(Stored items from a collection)

┌────────

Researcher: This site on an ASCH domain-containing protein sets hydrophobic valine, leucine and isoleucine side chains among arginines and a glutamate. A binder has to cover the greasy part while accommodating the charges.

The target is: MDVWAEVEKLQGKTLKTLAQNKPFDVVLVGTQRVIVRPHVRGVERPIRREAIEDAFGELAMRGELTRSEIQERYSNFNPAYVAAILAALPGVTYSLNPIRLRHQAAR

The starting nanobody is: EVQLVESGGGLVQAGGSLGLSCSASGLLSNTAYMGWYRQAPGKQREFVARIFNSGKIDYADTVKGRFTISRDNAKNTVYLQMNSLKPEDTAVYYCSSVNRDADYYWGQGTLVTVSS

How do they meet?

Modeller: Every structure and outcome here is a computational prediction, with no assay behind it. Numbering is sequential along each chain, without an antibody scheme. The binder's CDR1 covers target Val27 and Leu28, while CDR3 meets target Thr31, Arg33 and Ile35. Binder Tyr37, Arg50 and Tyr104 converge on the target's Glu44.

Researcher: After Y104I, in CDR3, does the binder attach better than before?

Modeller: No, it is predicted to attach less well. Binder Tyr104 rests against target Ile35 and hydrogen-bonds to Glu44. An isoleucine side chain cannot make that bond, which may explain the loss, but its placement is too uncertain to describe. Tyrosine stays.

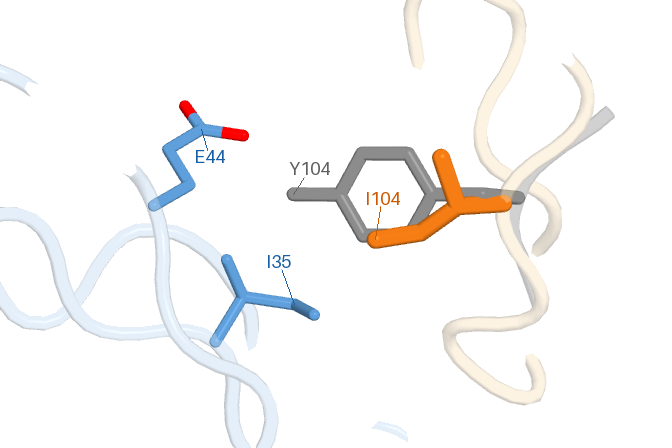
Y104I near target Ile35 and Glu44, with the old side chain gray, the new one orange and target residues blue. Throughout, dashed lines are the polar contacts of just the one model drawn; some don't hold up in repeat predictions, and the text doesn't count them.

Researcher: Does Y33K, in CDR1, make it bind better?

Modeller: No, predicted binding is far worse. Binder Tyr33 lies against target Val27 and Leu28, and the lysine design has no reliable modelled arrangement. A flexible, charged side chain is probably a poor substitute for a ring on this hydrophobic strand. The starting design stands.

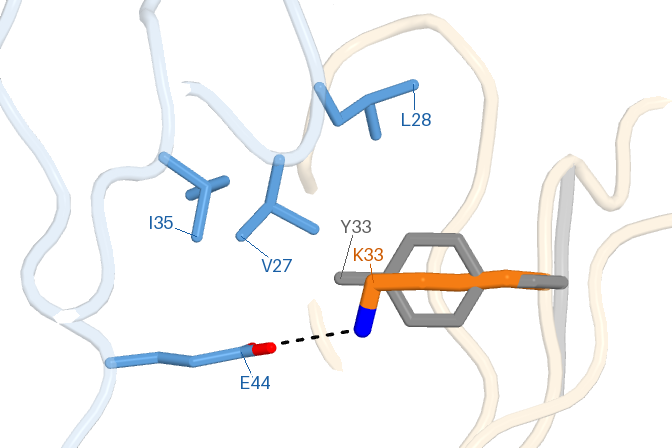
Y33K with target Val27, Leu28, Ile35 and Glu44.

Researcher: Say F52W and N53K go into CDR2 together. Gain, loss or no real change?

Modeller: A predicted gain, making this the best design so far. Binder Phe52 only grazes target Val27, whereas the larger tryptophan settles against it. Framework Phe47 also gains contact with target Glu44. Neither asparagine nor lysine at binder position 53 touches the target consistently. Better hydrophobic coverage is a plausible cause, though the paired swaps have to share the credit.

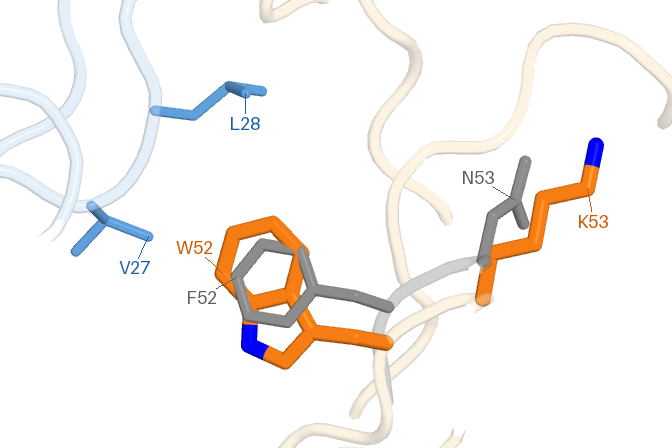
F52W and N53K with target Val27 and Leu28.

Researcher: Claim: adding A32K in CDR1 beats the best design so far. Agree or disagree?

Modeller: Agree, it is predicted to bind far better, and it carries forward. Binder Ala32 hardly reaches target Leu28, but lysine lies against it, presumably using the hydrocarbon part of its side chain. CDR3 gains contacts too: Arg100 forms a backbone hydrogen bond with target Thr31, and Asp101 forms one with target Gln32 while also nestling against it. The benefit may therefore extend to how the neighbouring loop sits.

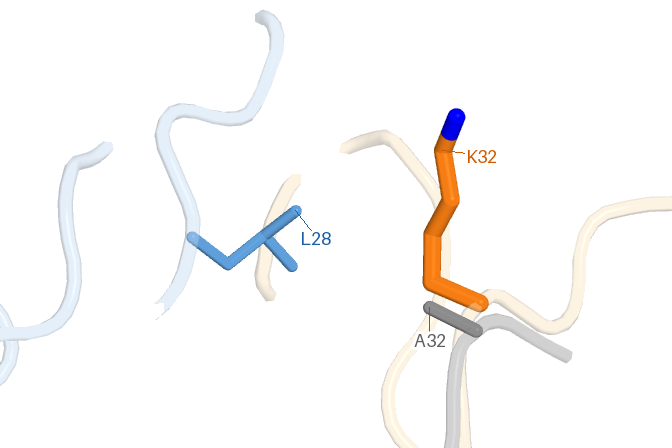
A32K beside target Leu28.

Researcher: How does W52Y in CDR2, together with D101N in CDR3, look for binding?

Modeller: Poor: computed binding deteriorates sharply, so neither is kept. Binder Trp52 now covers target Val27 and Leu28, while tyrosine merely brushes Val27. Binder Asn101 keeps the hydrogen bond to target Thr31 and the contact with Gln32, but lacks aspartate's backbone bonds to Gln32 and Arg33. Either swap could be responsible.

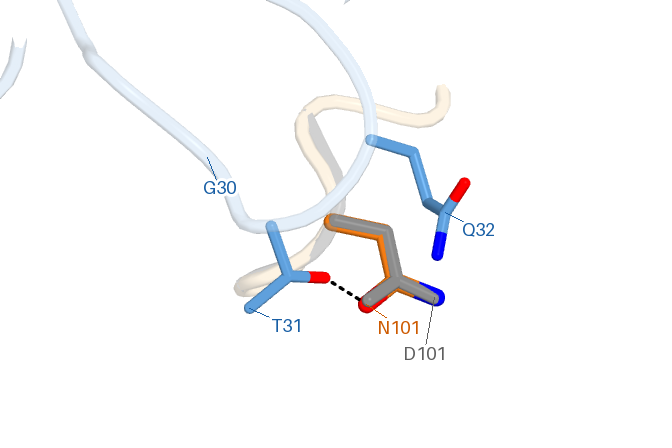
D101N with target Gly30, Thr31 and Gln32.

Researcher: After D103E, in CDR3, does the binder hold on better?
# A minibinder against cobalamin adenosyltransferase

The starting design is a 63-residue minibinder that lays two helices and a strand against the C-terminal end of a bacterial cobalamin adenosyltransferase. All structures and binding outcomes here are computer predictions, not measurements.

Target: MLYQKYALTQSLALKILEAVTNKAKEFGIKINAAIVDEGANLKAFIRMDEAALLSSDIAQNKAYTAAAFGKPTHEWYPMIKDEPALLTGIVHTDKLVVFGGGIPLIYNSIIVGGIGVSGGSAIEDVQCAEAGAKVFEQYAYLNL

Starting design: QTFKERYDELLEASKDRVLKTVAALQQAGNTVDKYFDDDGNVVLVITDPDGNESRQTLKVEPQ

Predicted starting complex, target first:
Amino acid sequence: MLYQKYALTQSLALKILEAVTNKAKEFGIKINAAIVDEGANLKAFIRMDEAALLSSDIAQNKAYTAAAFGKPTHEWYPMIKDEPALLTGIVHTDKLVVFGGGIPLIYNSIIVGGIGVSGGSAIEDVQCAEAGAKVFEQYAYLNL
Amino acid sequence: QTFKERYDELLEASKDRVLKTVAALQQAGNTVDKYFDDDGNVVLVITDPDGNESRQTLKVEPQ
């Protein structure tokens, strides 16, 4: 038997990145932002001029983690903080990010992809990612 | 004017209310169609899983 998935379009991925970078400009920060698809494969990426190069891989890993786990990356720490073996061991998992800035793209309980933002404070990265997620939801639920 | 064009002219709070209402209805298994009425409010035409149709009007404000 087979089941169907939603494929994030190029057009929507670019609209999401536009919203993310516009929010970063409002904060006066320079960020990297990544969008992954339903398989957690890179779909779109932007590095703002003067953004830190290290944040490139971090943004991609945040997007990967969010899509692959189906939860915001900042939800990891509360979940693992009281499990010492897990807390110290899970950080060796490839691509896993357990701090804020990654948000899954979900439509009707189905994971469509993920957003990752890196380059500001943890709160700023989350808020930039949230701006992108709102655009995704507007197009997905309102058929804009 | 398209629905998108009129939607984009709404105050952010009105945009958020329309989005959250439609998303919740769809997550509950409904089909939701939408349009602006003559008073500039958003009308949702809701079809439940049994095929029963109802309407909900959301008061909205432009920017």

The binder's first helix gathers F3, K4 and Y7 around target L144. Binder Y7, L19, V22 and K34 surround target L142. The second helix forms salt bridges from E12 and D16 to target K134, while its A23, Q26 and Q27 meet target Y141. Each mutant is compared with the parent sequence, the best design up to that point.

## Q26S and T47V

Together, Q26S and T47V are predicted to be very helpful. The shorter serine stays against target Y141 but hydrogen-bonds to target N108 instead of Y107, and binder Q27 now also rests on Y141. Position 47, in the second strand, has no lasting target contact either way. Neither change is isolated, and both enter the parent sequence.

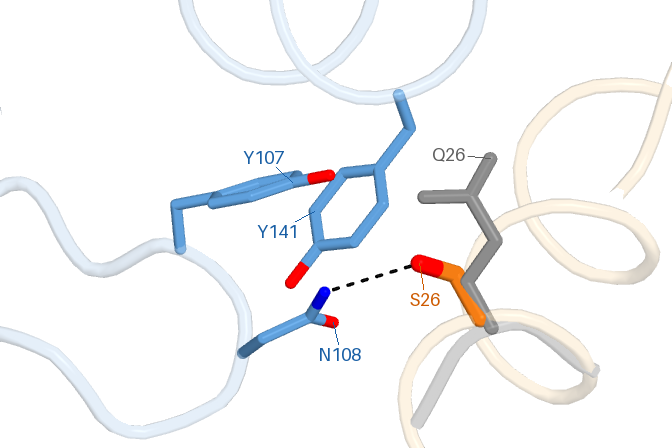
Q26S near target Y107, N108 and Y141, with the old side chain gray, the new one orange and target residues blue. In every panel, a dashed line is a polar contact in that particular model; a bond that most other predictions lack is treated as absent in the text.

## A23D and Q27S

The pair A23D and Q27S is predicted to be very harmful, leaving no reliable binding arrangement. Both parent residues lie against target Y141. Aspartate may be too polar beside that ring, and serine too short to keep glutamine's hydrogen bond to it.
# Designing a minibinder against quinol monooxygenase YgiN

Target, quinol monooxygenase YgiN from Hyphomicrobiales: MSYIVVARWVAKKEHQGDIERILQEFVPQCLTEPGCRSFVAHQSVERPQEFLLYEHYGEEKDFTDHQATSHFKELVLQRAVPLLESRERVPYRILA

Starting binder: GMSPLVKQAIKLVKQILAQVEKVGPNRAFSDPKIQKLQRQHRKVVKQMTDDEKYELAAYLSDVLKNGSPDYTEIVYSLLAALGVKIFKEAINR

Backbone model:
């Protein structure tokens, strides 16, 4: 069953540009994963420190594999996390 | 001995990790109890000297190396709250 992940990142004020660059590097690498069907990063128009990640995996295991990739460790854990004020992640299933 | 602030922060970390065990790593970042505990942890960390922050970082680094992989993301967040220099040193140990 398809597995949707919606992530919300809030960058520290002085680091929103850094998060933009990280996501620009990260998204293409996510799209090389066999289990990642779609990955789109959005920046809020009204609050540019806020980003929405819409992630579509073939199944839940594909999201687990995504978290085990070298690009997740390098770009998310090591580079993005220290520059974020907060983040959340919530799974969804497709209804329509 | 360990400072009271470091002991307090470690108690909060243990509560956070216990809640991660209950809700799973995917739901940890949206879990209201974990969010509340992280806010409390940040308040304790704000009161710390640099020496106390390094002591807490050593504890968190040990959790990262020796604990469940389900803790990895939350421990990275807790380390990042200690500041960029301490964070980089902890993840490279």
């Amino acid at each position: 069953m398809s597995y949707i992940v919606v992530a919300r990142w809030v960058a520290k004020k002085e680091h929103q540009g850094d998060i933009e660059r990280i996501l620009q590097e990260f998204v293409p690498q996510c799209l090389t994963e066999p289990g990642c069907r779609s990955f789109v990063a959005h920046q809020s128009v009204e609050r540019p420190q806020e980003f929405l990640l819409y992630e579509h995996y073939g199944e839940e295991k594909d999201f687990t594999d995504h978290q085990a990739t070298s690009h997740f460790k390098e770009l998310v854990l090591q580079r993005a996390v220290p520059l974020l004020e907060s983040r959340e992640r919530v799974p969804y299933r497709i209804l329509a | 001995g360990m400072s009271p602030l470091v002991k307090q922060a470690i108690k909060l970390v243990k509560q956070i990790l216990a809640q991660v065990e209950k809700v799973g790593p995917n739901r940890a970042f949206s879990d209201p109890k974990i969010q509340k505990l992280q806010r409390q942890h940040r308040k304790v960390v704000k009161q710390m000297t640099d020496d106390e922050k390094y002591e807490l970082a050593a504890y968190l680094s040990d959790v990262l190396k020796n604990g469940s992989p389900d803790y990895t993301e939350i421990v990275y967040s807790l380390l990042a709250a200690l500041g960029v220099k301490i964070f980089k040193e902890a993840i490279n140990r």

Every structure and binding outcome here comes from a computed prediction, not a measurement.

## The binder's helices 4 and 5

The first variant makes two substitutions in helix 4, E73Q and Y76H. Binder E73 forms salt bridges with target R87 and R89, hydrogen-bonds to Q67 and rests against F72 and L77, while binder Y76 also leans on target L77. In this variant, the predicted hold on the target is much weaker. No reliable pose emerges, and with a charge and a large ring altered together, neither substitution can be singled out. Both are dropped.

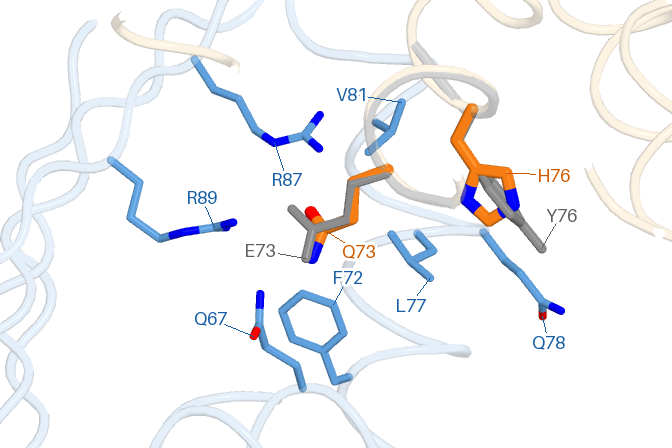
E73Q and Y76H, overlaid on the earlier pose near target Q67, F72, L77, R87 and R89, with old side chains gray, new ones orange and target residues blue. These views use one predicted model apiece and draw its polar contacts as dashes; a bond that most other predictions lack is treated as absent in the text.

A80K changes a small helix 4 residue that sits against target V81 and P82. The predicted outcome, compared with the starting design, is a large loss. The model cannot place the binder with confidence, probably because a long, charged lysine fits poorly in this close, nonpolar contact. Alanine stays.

└────────

- **TASK ITEM**
Starting at the line above with "Modeller: Poor: computed", output every line exactly up to and including the line with "# A minibinder", but none of the pictures.

- **EXERCISE SOLUTION**
Modeller: Poor: computed binding deteriorates sharply, so neither is kept. Binder Trp52 now covers target Val27 and Leu28, while tyrosine merely brushes Val27. Binder Asn101 keeps the hydrogen bond to target Thr31 and the contact with Gln32, but lacks aspartate's backbone bonds to Gln32 and Arg33. Either swap could be responsible.

D101N with target Gly30, Thr31 and Gln32.

Researcher: After D103E, in CDR3, does the binder hold on better?
# A minibinder against cobalamin adenosyltransferase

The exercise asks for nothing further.